● **ACTIVITY**: Would you give the listing again exactly, without its images?

● **DATASET EXCERPTS**:
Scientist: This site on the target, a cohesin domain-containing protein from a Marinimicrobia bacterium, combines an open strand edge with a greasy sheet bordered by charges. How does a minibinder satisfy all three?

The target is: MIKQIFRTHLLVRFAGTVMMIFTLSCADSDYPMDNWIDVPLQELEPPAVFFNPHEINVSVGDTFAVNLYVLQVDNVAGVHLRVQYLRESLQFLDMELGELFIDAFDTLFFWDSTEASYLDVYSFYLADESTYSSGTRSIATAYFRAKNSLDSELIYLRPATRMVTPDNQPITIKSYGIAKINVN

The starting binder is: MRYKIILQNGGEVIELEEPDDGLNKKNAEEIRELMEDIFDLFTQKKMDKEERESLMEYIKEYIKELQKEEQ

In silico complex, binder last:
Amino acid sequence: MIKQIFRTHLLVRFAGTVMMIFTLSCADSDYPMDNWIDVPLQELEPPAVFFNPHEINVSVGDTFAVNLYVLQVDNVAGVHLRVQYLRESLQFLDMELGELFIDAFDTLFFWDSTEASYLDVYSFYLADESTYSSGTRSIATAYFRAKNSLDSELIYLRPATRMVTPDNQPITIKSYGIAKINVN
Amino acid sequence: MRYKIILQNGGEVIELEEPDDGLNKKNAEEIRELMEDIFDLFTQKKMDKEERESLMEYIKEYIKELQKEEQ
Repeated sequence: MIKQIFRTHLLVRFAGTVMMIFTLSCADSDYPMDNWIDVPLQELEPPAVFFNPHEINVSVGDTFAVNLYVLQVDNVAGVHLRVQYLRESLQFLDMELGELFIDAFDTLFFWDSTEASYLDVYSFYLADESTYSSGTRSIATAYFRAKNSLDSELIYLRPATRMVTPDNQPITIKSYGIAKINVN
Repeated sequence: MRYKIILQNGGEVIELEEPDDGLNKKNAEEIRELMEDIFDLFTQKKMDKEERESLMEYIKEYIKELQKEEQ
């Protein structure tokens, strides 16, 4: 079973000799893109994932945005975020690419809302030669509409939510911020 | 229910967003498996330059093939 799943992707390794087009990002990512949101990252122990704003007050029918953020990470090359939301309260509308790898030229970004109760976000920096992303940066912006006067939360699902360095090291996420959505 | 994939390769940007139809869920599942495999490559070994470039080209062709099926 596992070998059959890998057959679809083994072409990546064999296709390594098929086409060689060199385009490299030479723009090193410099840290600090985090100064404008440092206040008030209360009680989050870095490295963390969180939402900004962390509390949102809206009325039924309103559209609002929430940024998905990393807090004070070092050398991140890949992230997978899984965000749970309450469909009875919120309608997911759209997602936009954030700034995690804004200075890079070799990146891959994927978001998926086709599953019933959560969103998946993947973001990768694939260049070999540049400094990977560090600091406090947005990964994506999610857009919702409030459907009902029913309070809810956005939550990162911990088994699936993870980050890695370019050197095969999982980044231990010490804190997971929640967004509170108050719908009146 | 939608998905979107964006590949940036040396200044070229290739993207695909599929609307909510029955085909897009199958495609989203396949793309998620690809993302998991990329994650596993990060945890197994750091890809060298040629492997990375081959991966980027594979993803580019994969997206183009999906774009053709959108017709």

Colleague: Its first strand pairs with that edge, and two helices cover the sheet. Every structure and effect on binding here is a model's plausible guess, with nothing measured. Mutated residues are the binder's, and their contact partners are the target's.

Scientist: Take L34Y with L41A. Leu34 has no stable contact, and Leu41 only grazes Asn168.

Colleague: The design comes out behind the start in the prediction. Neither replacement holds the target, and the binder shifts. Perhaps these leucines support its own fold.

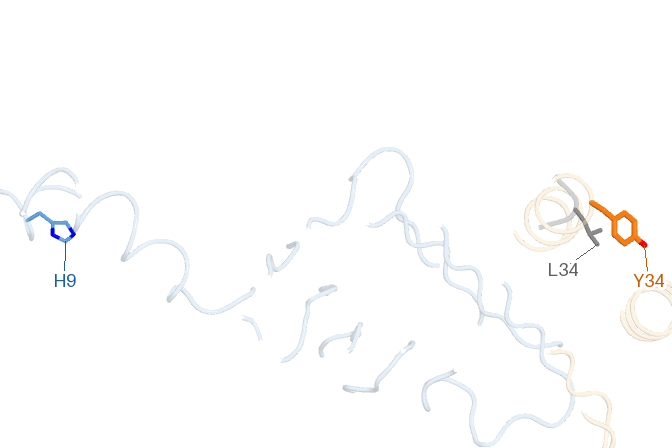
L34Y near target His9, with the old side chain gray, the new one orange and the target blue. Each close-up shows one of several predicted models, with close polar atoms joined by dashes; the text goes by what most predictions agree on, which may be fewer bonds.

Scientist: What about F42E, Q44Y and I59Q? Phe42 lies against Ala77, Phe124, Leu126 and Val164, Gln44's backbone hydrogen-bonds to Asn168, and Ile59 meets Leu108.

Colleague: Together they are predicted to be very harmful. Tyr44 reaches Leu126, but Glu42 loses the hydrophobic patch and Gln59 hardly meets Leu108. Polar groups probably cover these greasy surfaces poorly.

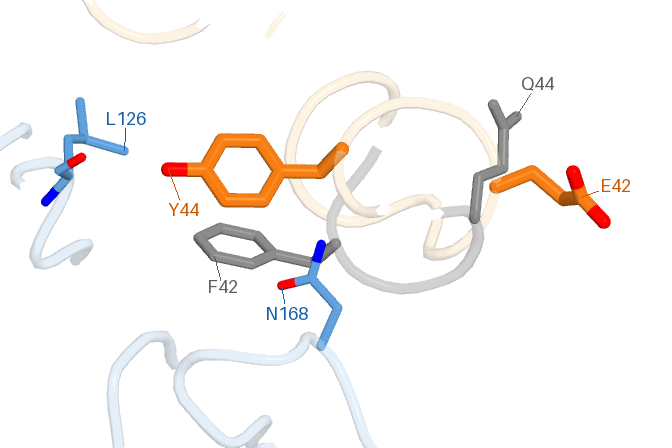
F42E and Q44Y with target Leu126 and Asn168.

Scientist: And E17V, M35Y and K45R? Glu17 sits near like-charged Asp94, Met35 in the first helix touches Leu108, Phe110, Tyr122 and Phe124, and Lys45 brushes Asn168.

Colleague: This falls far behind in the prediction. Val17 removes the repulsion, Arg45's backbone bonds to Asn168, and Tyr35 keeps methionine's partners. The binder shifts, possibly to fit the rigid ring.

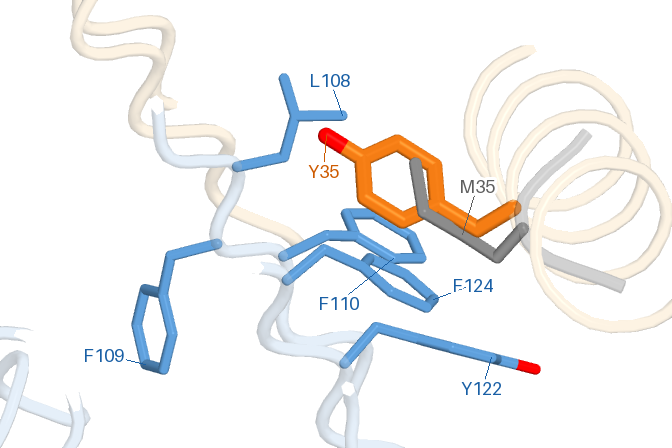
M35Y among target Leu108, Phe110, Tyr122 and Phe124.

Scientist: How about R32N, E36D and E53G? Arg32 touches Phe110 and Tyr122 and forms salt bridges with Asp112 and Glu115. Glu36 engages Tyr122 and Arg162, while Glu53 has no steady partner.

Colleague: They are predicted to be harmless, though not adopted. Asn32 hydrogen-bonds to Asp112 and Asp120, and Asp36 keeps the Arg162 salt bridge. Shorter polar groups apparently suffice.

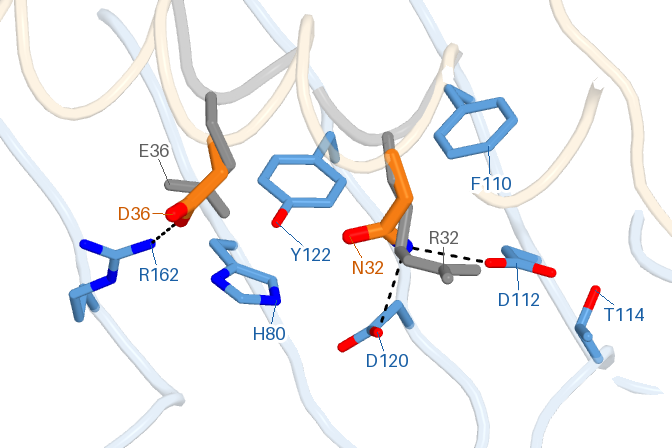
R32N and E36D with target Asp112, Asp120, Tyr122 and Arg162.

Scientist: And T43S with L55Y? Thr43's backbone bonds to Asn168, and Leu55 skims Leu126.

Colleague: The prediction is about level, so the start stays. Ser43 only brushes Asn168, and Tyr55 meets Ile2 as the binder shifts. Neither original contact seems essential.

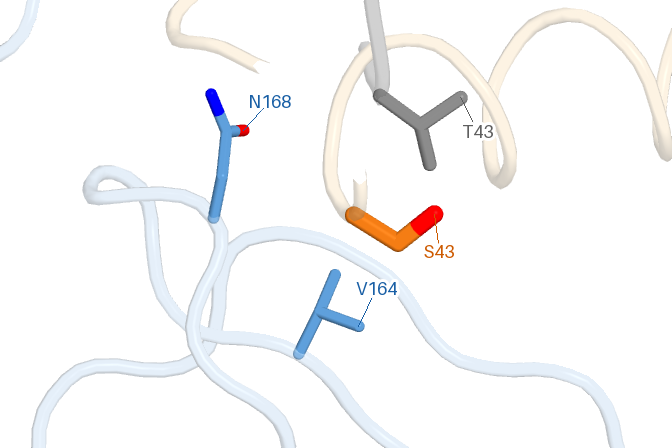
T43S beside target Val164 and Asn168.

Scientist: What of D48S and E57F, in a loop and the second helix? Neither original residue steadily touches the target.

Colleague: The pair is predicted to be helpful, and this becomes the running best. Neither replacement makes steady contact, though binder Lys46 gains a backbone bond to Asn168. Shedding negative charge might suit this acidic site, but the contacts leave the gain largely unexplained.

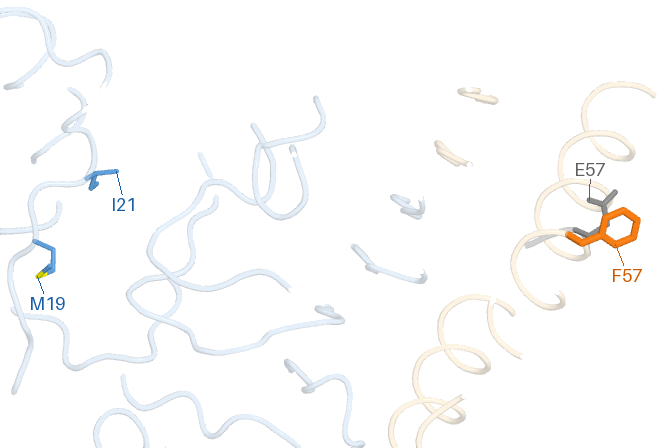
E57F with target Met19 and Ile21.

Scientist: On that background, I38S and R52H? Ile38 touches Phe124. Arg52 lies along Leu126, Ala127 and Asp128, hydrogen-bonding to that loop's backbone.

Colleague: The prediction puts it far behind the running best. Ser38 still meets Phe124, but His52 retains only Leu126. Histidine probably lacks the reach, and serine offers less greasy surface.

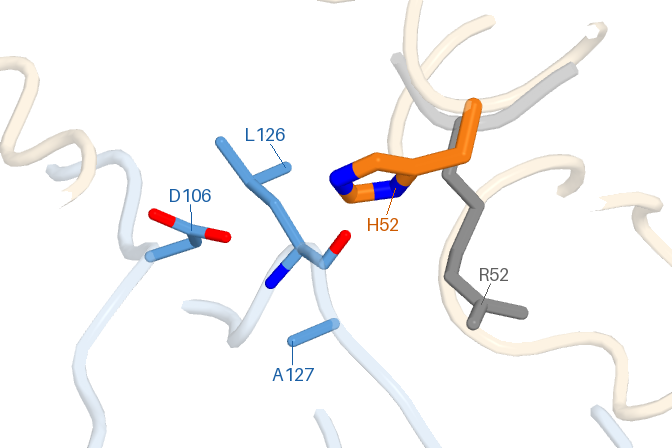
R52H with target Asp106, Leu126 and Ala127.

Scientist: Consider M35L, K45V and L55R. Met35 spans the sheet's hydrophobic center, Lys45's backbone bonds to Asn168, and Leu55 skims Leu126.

● **WRITTEN RESPONSE**:
Scientist: This site on the target, a cohesin domain-containing protein from a Marinimicrobia bacterium, combines an open strand edge with a greasy sheet bordered by charges. How does a minibinder satisfy all three?

The target is: MIKQIFRTHLLVRFAGTVMMIFTLSCADSDYPMDNWIDVPLQELEPPAVFFNPHEINVSVGDTFAVNLYVLQVDNVAGVHLRVQYLRESLQFLDMELGELFIDAFDTLFFWDSTEASYLDVYSFYLADESTYSSGTRSIATAYFRAKNSLDSELIYLRPATRMVTPDNQPITIKSYGIAKINVN

The starting binder is: MRYKIILQNGGEVIELEEPDDGLNKKNAEEIRELMEDIFDLFTQKKMDKEERESLMEYIKEYIKELQKEEQ

In silico complex, binder last:
Amino acid sequence: MIKQIFRTHLLVRFAGTVMMIFTLSCADSDYPMDNWIDVPLQELEPPAVFFNPHEINVSVGDTFAVNLYVLQVDNVAGVHLRVQYLRESLQFLDMELGELFIDAFDTLFFWDSTEASYLDVYSFYLADESTYSSGTRSIATAYFRAKNSLDSELIYLRPATRMVTPDNQPITIKSYGIAKINVN
Amino acid sequence: MRYKIILQNGGEVIELEEPDDGLNKKNAEEIRELMEDIFDLFTQKKMDKEERESLMEYIKEYIKELQKEEQ
Repeated sequence: MIKQIFRTHLLVRFAGTVMMIFTLSCADSDYPMDNWIDVPLQELEPPAVFFNPHEINVSVGDTFAVNLYVLQVDNVAGVHLRVQYLRESLQFLDMELGELFIDAFDTLFFWDSTEASYLDVYSFYLADESTYSSGTRSIATAYFRAKNSLDSELIYLRPATRMVTPDNQPITIKSYGIAKINVN
Repeated sequence: MRYKIILQNGGEVIELEEPDDGLNKKNAEEIRELMEDIFDLFTQKKMDKEERESLMEYIKEYIKELQKEEQ
């Protein structure tokens, strides 16, 4: 079973000799893109994932945005975020690419809302030669509409939510911020 | 229910967003498996330059093939 799943992707390794087009990002990512949101990252122990704003007050029918953020990470090359939301309260509308790898030229970004109760976000920096992303940066912006006067939360699902360095090291996420959505 | 994939390769940007139809869920599942495999490559070994470039080209062709099926 596992070998059959890998057959679809083994072409990546064999296709390594098929086409060689060199385009490299030479723009090193410099840290600090985090100064404008440092206040008030209360009680989050870095490295963390969180939402900004962390509390949102809206009325039924309103559209609002929430940024998905990393807090004070070092050398991140890949992230997978899984965000749970309450469909009875919120309608997911759209997602936009954030700034995690804004200075890079070799990146891959994927978001998926086709599953019933959560969103998946993947973001990768694939260049070999540049400094990977560090600091406090947005990964994506999610857009919702409030459907009902029913309070809810956005939550990162911990088994699936993870980050890695370019050197095969999982980044231990010490804190997971929640967004509170108050719908009146 | 939608998905979107964006590949940036040396200044070229290739993207695909599929609307909510029955085909897009199958495609989203396949793309998620690809993302998991990329994650596993990060945890197994750091890809060298040629492997990375081959991966980027594979993803580019994969997206183009999906774009053709959108017709």

Colleague: Its first strand pairs with that edge, and two helices cover the sheet. Every structure and effect on binding here is a model's plausible guess, with nothing measured. Mutated residues are the binder's, and their contact partners are the target's.

Scientist: Take L34Y with L41A. Leu34 has no stable contact, and Leu41 only grazes Asn168.

Colleague: The design comes out behind the start in the prediction. Neither replacement holds the target, and the binder shifts. Perhaps these leucines support its own fold.

L34Y near target His9, with the old side chain gray, the new one orange and the target blue. Each close-up shows one of several predicted models, with close polar atoms joined by dashes; the text goes by what most predictions agree on, which may be fewer bonds.

Scientist: What about F42E, Q44Y and I59Q? Phe42 lies against Ala77, Phe124, Leu126 and Val164, Gln44's backbone hydrogen-bonds to Asn168, and Ile59 meets Leu108.

Colleague: Together they are predicted to be very harmful. Tyr44 reaches Leu126, but Glu42 loses the hydrophobic patch and Gln59 hardly meets Leu108. Polar groups probably cover these greasy surfaces poorly.

F42E and Q44Y with target Leu126 and Asn168.

Scientist: And E17V, M35Y and K45R? Glu17 sits near like-charged Asp94, Met35 in the first helix touches Leu108, Phe110, Tyr122 and Phe124, and Lys45 brushes Asn168.

Colleague: This falls far behind in the prediction. Val17 removes the repulsion, Arg45's backbone bonds to Asn168, and Tyr35 keeps methionine's partners. The binder shifts, possibly to fit the rigid ring.

M35Y among target Leu108, Phe110, Tyr122 and Phe124.

Scientist: How about R32N, E36D and E53G? Arg32 touches Phe110 and Tyr122 and forms salt bridges with Asp112 and Glu115. Glu36 engages Tyr122 and Arg162, while Glu53 has no steady partner.

Colleague: They are predicted to be harmless, though not adopted. Asn32 hydrogen-bonds to Asp112 and Asp120, and Asp36 keeps the Arg162 salt bridge. Shorter polar groups apparently suffice.

R32N and E36D with target Asp112, Asp120, Tyr122 and Arg162.

Scientist: And T43S with L55Y? Thr43's backbone bonds to Asn168, and Leu55 skims Leu126.

Colleague: The prediction is about level, so the start stays. Ser43 only brushes Asn168, and Tyr55 meets Ile2 as the binder shifts. Neither original contact seems essential.

T43S beside target Val164 and Asn168.

Scientist: What of D48S and E57F, in a loop and the second helix? Neither original residue steadily touches the target.

Colleague: The pair is predicted to be helpful, and this becomes the running best. Neither replacement makes steady contact, though binder Lys46 gains a backbone bond to Asn168. Shedding negative charge might suit this acidic site, but the contacts leave the gain largely unexplained.

E57F with target Met19 and Ile21.

Scientist: On that background, I38S and R52H? Ile38 touches Phe124. Arg52 lies along Leu126, Ala127 and Asp128, hydrogen-bonding to that loop's backbone.

Colleague: The prediction puts it far behind the running best. Ser38 still meets Phe124, but His52 retains only Leu126. Histidine probably lacks the reach, and serine offers less greasy surface.

R52H with target Asp106, Leu126 and Ala127.

Scientist: Consider M35L, K45V and L55R. Met35 spans the sheet's hydrophobic center, Lys45's backbone bonds to Asn168, and Leu55 skims Leu126.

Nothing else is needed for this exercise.